La famille berceau des passions
Il existe chez tous les humains une instance interdictrice qui barre l’accès à la satisfaction directe du désir en l’adossant à la loi. C’est-à-dire que l’on retrouve partout une structure triangulaire entre l’enfant, l’objet de son désir, et le représentant de la loi (au départ : l’enfant, sa mère et le père). L’Œdipe de l’enfant n’est donc pas la simple transposition de la réalité de sa situation familiale, mais plutôt une reconstruction psychique, fantasmatique qui fait partie de ce que Freud a nommé fantasmes originaires. Plus que les personnes réelles, le triangle œdipien rend compte de types de relations dans le cadre de la structure psychique.

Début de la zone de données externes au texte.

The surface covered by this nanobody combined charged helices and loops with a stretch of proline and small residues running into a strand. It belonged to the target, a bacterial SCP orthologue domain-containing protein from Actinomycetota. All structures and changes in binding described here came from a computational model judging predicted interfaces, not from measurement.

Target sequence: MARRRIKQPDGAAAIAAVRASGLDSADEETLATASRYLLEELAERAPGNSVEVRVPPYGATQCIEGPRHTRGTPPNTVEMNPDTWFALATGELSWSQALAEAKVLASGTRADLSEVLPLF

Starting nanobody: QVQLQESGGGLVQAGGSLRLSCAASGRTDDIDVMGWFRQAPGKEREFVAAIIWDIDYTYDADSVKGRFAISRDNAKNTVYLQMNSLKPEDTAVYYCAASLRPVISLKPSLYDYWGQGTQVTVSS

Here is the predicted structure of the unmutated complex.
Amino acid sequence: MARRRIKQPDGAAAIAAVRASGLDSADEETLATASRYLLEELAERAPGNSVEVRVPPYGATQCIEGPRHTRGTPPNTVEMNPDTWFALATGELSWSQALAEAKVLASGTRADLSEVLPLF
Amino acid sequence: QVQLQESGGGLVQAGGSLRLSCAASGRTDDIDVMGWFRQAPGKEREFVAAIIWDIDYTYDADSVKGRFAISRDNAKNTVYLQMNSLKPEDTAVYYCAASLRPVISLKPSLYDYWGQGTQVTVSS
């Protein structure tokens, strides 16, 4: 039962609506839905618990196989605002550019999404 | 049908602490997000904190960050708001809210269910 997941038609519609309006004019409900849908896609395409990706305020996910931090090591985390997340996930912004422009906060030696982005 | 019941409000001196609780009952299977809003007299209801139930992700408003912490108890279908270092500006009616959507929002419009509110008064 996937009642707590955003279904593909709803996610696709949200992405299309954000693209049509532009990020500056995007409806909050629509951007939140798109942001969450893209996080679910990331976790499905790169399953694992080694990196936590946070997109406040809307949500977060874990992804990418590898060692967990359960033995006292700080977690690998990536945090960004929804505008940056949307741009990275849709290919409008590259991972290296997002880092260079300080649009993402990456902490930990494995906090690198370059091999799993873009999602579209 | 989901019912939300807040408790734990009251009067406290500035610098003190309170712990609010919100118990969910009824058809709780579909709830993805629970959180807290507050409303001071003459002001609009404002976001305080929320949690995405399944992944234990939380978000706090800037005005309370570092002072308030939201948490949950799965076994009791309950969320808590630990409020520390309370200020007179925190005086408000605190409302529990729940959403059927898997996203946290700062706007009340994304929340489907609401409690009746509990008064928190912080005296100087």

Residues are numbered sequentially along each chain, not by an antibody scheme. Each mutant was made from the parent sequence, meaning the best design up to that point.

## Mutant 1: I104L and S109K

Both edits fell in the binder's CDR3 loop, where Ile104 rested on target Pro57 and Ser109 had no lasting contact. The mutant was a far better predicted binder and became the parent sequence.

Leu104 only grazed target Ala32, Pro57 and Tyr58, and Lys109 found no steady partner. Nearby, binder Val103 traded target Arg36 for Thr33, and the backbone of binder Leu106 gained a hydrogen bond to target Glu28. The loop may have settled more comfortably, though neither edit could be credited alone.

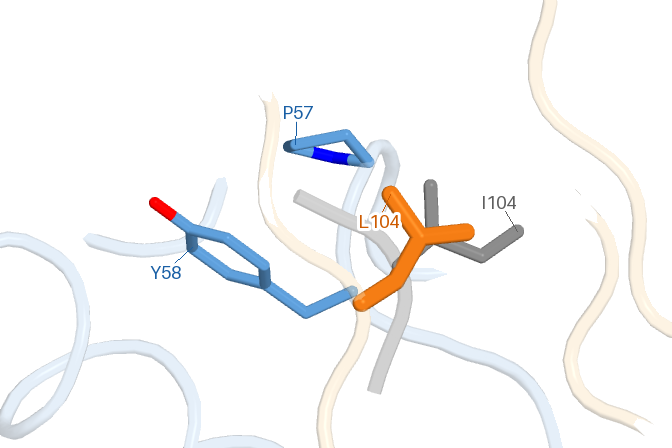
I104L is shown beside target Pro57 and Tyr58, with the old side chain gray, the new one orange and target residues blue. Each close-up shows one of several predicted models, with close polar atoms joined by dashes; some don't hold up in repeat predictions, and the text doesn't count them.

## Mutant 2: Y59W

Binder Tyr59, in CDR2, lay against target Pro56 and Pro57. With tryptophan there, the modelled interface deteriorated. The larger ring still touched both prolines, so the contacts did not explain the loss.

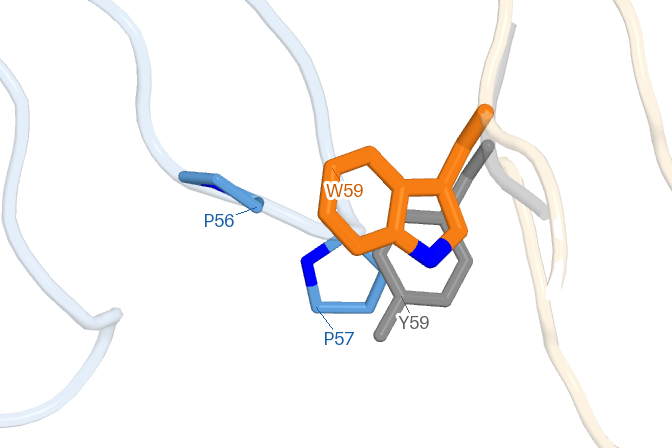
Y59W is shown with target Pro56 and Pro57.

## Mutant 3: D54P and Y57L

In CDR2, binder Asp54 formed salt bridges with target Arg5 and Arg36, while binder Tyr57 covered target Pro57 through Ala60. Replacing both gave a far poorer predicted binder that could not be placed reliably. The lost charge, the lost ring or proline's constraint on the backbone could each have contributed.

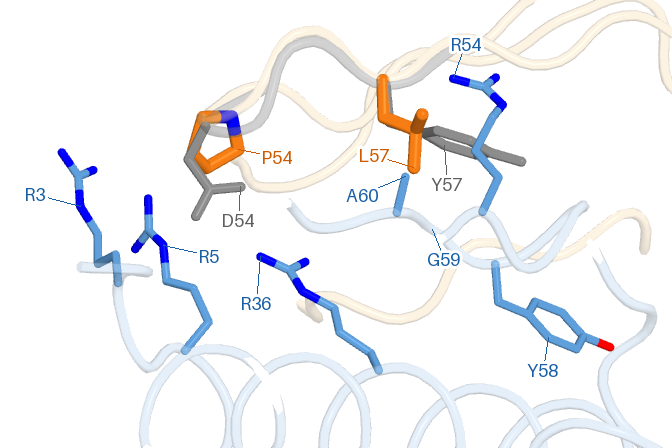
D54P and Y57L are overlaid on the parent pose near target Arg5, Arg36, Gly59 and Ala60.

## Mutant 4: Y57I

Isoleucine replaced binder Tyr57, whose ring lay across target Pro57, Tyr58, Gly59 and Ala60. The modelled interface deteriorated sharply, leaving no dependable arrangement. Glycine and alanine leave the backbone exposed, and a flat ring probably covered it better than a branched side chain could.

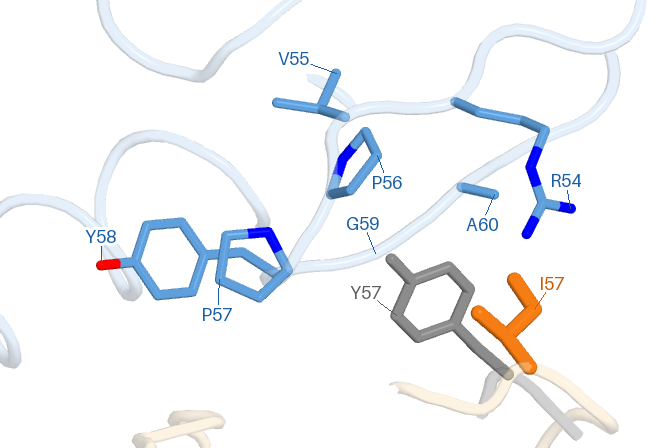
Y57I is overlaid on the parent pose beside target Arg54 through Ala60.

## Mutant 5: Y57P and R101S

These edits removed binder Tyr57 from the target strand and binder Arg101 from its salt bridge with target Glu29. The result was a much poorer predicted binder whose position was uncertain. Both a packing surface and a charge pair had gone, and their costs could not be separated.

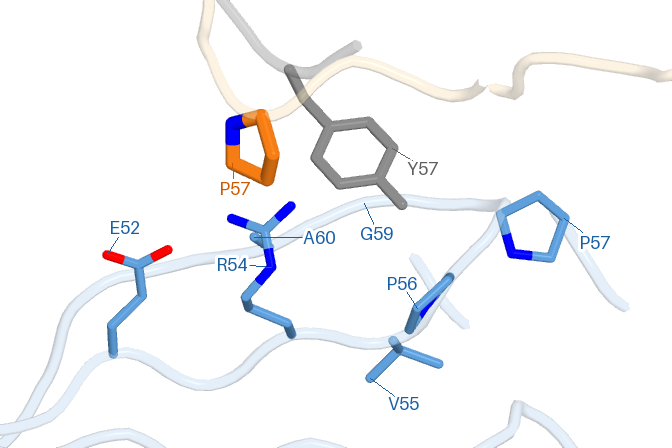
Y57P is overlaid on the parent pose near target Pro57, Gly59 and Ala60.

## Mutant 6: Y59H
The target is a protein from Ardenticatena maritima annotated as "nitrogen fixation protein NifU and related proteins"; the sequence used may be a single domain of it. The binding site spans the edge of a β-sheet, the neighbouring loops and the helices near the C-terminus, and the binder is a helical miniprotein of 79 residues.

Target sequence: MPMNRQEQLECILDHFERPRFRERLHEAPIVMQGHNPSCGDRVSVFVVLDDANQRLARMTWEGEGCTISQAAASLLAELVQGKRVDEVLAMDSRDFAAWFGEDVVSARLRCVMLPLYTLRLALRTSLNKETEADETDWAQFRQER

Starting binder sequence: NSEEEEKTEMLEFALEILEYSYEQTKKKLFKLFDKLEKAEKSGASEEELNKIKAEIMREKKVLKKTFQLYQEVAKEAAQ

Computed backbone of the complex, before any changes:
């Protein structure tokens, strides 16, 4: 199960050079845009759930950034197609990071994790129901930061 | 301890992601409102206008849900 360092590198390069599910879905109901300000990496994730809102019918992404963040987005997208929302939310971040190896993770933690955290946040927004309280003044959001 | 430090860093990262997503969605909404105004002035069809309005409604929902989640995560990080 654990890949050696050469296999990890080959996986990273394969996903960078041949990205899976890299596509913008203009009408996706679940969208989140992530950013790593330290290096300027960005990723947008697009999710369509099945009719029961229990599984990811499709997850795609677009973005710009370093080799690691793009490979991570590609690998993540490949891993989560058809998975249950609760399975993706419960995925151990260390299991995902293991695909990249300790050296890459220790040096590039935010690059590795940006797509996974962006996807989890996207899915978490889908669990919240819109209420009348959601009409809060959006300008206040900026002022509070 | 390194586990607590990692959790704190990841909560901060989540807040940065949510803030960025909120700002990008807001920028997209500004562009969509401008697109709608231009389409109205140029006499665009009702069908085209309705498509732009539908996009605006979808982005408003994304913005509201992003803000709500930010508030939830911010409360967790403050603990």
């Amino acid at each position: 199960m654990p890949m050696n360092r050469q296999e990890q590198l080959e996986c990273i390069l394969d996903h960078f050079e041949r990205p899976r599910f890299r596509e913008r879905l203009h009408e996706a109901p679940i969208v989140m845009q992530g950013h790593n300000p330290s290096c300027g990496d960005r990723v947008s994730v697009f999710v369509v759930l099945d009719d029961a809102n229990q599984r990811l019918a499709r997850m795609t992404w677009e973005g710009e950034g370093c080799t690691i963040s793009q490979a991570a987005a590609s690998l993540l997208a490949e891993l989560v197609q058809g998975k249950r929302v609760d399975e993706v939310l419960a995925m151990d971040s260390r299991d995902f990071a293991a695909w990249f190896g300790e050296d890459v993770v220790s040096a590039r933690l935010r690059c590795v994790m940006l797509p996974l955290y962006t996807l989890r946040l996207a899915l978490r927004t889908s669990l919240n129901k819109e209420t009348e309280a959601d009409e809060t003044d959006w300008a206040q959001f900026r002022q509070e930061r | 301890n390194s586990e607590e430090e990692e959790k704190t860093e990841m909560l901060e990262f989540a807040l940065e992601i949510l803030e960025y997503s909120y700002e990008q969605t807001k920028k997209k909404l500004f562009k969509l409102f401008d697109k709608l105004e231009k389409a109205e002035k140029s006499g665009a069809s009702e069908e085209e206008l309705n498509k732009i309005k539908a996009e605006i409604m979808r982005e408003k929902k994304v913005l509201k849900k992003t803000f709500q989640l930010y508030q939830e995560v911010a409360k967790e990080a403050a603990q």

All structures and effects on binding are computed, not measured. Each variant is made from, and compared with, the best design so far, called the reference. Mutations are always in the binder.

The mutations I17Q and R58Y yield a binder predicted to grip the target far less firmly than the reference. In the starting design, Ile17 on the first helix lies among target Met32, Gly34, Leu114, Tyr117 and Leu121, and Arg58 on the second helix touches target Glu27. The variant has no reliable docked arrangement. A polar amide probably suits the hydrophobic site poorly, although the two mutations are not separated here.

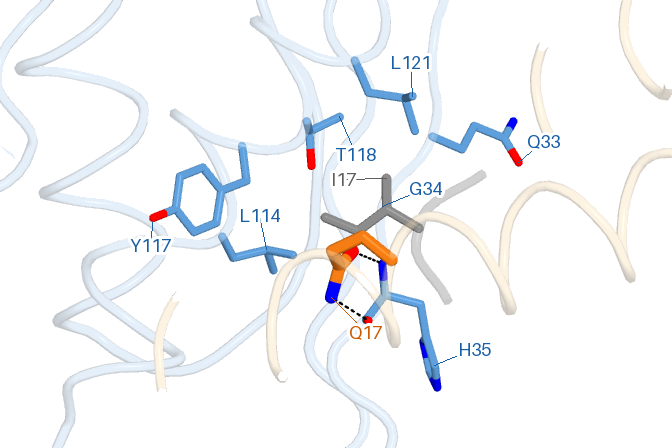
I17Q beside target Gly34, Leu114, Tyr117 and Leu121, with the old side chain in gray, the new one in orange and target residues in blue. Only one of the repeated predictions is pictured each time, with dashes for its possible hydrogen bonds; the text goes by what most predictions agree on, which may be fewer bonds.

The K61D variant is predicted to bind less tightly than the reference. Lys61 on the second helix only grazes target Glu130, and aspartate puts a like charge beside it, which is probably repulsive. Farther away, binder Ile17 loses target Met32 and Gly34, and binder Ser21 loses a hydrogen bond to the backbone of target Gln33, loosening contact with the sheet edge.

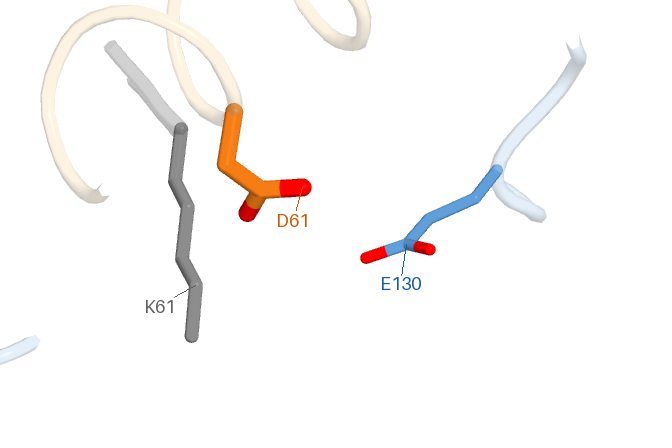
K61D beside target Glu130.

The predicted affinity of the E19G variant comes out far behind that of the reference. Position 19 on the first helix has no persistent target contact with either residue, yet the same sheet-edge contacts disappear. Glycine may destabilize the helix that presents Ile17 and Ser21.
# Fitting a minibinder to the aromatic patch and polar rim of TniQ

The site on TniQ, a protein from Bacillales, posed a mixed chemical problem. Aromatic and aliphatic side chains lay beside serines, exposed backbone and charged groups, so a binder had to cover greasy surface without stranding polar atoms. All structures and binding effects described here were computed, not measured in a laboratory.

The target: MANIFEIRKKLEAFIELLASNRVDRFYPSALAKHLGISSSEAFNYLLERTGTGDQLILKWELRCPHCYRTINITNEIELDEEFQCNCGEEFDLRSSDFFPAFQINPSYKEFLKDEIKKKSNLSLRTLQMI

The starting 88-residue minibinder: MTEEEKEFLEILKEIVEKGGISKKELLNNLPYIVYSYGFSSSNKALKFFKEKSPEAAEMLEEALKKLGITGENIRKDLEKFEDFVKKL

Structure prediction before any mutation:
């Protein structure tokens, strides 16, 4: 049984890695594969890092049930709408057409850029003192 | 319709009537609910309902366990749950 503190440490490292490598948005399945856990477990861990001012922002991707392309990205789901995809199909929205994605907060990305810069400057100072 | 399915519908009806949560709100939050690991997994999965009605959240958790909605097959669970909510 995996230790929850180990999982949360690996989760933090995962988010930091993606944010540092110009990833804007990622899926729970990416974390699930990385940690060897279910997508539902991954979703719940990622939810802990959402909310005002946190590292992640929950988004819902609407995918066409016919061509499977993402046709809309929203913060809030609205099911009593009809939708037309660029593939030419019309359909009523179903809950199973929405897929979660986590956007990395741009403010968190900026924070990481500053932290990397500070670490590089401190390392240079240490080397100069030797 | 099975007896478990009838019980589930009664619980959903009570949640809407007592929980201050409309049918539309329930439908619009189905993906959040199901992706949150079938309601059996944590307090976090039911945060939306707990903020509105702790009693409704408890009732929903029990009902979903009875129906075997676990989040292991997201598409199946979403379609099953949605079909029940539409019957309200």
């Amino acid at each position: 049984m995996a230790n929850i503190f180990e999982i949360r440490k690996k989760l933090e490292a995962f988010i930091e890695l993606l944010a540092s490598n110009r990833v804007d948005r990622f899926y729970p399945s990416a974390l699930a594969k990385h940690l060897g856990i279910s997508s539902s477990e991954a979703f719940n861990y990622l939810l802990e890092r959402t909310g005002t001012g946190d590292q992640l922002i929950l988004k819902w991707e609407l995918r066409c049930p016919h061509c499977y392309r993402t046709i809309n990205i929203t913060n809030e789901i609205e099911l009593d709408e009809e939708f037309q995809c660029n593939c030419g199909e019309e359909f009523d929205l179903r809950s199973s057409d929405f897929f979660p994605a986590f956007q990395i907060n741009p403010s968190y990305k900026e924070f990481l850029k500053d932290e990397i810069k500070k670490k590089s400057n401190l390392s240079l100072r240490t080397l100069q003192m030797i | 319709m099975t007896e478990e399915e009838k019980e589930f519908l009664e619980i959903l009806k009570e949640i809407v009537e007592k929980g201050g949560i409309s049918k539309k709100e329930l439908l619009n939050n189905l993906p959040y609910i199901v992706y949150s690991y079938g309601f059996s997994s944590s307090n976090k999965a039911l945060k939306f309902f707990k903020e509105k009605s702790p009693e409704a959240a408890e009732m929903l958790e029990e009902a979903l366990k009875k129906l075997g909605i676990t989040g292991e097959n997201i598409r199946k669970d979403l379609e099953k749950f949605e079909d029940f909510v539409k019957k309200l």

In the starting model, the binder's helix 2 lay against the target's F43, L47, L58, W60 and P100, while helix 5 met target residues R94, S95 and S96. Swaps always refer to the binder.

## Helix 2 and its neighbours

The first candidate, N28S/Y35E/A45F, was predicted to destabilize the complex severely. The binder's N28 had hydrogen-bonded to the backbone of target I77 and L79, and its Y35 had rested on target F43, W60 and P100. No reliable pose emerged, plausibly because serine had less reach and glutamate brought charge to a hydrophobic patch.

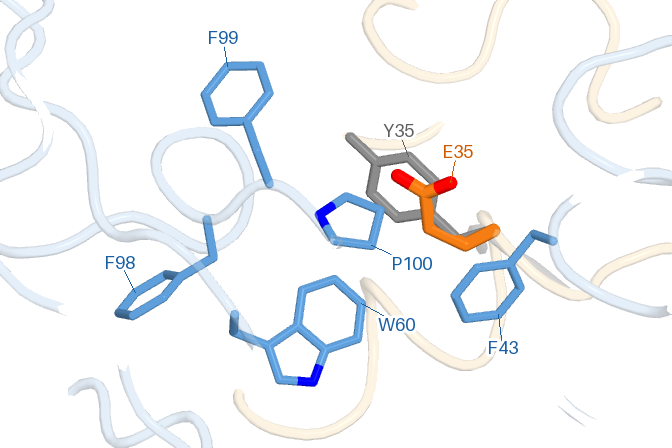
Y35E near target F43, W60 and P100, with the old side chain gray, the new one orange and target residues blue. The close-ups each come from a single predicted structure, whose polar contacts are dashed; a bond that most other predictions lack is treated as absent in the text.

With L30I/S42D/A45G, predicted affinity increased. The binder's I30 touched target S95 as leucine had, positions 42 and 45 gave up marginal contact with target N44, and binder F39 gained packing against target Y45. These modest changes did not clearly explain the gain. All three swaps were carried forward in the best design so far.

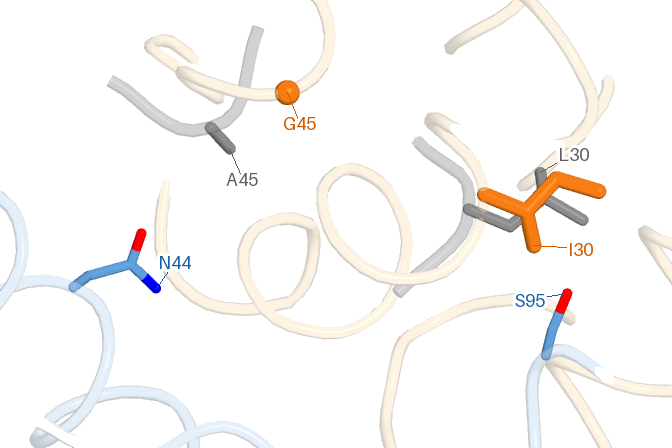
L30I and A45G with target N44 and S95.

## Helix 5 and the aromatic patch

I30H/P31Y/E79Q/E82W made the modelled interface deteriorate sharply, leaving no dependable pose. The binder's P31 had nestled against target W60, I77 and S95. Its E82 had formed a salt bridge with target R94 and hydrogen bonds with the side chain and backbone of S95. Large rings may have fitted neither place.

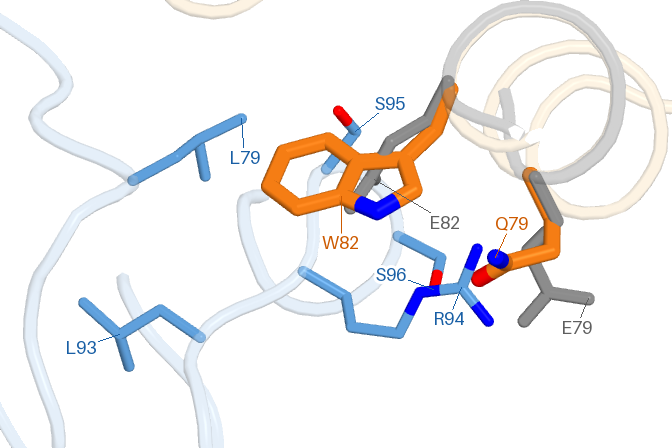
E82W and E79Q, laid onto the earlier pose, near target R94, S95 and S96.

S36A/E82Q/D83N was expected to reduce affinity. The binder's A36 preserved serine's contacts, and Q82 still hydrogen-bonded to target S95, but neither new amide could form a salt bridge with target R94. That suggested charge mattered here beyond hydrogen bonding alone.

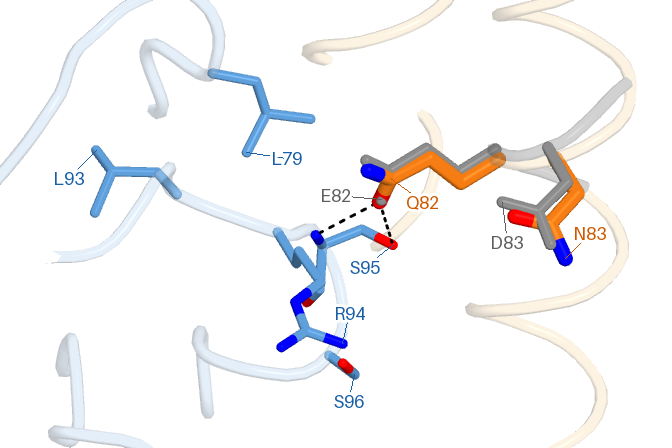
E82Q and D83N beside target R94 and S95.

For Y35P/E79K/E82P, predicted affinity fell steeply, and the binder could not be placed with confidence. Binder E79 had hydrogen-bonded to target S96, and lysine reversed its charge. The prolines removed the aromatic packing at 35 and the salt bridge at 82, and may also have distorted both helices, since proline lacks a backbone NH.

Le terme de complexe évoque aussi ce point.
Le complexe de castration
Comme on le sait, la castration ou l’émasculation est la privation des glandes génitales. Les « théories » sexuelles infantiles attribuent aux deux sexes, contre toute évidence, la possession d’un pénis. L’absence de celui-ci ne peut donc être que le résultat d’une castration. Pourquoi parler de « complexe » de castration ? Le complexe de castration correspond au fantasme de castration, tentative de réponse à la question de la différence anatomique des sexes qui se pose pour l’enfant, comme nous venons de le voir, en termes de présence ou d’absence de pénis. Le complexe de castration correspond au sentiment de menace que l’enfant ressent devant le constat de la différence anatomique des sexes, et plus précisément, l’absence de pénis chez la fille.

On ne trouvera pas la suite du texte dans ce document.